В таком выборе доминирующих оттенков выражением культурной ориентации стало уподобление конструируемых городских пространств античным. Восхищение древним миром было связано с поклонением его величию в целом. Образ этого древнего мира был идеалом прекрасного, спокойного существования, общего состояния благополучия. Поэтому и позиции классического искусства были совершенно незыблемы. Под давлением «искусствоведческого культа классического искусства»4, считалось, что существуют элементарные законы форм, с соблюдением которых надо строить настоящее произведение искусства – отдельное здание, улицу или даже целый город. В это время даже не помышляли о том, что что-нибудь еще кроме классического наследия античного мира может иметь смысл. Другой истории, другой культуры и другого образца для подражания тогда просто не существовало. Представлялось само самим разумеющимся, что история и культура как таковые – это как раз то, что было в Древней Греции и Древнем Риме.

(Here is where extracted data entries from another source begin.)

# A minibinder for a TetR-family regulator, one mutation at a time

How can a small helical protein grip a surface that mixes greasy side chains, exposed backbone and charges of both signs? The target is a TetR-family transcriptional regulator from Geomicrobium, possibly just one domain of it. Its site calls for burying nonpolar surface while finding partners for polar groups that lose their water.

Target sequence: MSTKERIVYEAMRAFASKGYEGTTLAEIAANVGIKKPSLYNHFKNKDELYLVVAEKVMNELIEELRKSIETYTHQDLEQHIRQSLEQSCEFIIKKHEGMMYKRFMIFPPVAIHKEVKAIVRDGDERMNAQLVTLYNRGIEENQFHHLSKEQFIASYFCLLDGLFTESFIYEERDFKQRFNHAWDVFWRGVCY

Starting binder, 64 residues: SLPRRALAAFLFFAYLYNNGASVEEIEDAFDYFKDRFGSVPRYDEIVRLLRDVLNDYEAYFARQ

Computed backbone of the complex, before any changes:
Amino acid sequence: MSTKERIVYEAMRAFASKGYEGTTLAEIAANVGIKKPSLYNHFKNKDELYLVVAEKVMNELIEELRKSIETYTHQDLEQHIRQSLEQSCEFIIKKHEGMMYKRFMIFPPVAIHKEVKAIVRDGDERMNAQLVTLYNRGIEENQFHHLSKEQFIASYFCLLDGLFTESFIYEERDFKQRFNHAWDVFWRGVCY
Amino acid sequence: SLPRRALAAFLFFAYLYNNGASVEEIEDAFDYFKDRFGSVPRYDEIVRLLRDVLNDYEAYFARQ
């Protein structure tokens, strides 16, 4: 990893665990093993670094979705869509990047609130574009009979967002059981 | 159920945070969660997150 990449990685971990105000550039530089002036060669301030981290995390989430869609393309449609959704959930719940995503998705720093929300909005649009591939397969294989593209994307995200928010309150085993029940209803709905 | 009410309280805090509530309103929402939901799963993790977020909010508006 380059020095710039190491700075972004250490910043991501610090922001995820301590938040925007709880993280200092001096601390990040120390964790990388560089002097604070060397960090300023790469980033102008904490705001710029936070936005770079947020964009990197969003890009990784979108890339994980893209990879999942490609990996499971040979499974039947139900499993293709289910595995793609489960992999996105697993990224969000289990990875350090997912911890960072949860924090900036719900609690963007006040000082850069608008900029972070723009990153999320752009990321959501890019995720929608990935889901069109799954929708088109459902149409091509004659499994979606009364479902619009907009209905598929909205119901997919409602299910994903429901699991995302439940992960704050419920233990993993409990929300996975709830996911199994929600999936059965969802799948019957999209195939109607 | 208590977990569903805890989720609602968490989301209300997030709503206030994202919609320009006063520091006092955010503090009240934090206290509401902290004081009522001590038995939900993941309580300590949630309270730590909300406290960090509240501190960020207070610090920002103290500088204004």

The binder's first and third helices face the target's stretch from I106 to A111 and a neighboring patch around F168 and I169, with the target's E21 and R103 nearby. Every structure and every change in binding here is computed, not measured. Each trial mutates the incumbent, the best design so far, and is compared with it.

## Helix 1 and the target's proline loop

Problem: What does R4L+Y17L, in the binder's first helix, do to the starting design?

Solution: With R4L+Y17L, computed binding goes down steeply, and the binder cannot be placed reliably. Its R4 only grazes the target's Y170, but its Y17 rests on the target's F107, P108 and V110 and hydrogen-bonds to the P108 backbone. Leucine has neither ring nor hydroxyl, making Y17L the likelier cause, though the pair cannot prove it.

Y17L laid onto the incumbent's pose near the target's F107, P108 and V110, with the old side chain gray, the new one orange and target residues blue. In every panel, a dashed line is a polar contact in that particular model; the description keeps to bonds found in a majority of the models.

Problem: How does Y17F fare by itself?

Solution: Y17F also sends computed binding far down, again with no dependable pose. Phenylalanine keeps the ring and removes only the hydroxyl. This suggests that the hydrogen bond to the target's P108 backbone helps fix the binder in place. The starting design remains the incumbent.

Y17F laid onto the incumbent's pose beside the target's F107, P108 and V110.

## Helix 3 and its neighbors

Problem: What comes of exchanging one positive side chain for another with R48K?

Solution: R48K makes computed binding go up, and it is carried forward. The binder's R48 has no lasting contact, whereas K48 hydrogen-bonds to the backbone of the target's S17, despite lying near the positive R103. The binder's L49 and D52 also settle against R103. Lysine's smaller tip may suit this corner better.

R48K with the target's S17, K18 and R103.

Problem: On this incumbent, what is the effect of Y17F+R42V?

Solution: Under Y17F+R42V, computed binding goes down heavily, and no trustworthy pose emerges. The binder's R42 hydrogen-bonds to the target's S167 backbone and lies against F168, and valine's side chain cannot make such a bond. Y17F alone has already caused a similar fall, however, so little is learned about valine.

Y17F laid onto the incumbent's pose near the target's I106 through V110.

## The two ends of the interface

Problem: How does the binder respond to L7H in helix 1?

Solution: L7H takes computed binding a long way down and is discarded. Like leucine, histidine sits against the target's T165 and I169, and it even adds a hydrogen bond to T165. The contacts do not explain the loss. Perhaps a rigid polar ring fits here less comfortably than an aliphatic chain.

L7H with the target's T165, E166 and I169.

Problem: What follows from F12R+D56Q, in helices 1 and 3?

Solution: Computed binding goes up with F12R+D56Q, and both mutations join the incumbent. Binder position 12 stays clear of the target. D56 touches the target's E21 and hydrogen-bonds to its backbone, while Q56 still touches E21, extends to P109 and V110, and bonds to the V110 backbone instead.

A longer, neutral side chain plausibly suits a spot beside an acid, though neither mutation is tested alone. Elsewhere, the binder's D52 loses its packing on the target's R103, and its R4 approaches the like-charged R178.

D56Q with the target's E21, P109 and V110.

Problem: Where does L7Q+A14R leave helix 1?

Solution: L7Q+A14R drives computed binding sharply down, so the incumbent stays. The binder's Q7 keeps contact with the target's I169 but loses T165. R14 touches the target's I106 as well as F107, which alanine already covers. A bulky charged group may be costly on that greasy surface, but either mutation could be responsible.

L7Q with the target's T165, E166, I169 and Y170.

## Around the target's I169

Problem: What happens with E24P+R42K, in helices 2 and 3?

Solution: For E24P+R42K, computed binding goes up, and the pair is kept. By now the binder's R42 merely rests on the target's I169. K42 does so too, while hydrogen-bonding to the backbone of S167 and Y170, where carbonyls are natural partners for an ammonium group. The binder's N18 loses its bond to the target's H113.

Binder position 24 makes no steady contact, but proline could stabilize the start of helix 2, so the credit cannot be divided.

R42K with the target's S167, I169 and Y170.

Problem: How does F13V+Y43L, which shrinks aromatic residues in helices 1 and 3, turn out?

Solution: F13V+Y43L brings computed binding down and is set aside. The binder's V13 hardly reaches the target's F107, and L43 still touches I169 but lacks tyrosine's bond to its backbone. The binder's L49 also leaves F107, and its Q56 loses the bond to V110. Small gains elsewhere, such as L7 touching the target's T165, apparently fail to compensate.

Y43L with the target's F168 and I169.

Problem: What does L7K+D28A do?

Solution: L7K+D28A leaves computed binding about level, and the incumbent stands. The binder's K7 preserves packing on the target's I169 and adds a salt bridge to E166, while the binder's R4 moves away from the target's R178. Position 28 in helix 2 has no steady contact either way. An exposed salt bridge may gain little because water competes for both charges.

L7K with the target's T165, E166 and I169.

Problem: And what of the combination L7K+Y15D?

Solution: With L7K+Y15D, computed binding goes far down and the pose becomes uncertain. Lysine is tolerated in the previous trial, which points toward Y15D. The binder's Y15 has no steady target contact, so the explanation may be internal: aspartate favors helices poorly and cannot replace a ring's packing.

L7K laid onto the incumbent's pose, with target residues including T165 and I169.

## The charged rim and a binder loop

Ориентируясь на произведения Древней Греции и Рима, документы этого времени выработали жесткую систему правил и законов построения художественной формы, требуя строгой соразмерности и гармоничности всех составляющих. Сухая и расчетливая система распределения цвета в городском пространстве воплощала незыблемые правила, непреложные законы красоты, ориентируясь на античную классику, символизирующую и то, и другое. Ученые были убеждены в том, что публичные пространства греческих и римских античных городов были не окрашены. Cчиталось, что чистота античной пластики была неразрывно связана с бесцветностью материала, с белым цветом ее мрамора. В своей работе «История искусства древности»1 И.И. Винкельман создал образ прекрасного эллинистического человечества и изложил принципы вневременного совершенства классики. Он убедил всех в белом цвете греческой культуры, ее храмов, одежд и скульптур. Ориентируясь на «материальность» Античности (бесцветной считалась также архитектура более позднего времени: постройки немецкого ренессанса, готики, романские сооружения), сначала итальянский ренессанс (XV–XVI века), английское и французское барокко (VXII век), позже классицизм (XVIII век) отказались от использования цвета в оформлении внешних фасадов архитектурных построек.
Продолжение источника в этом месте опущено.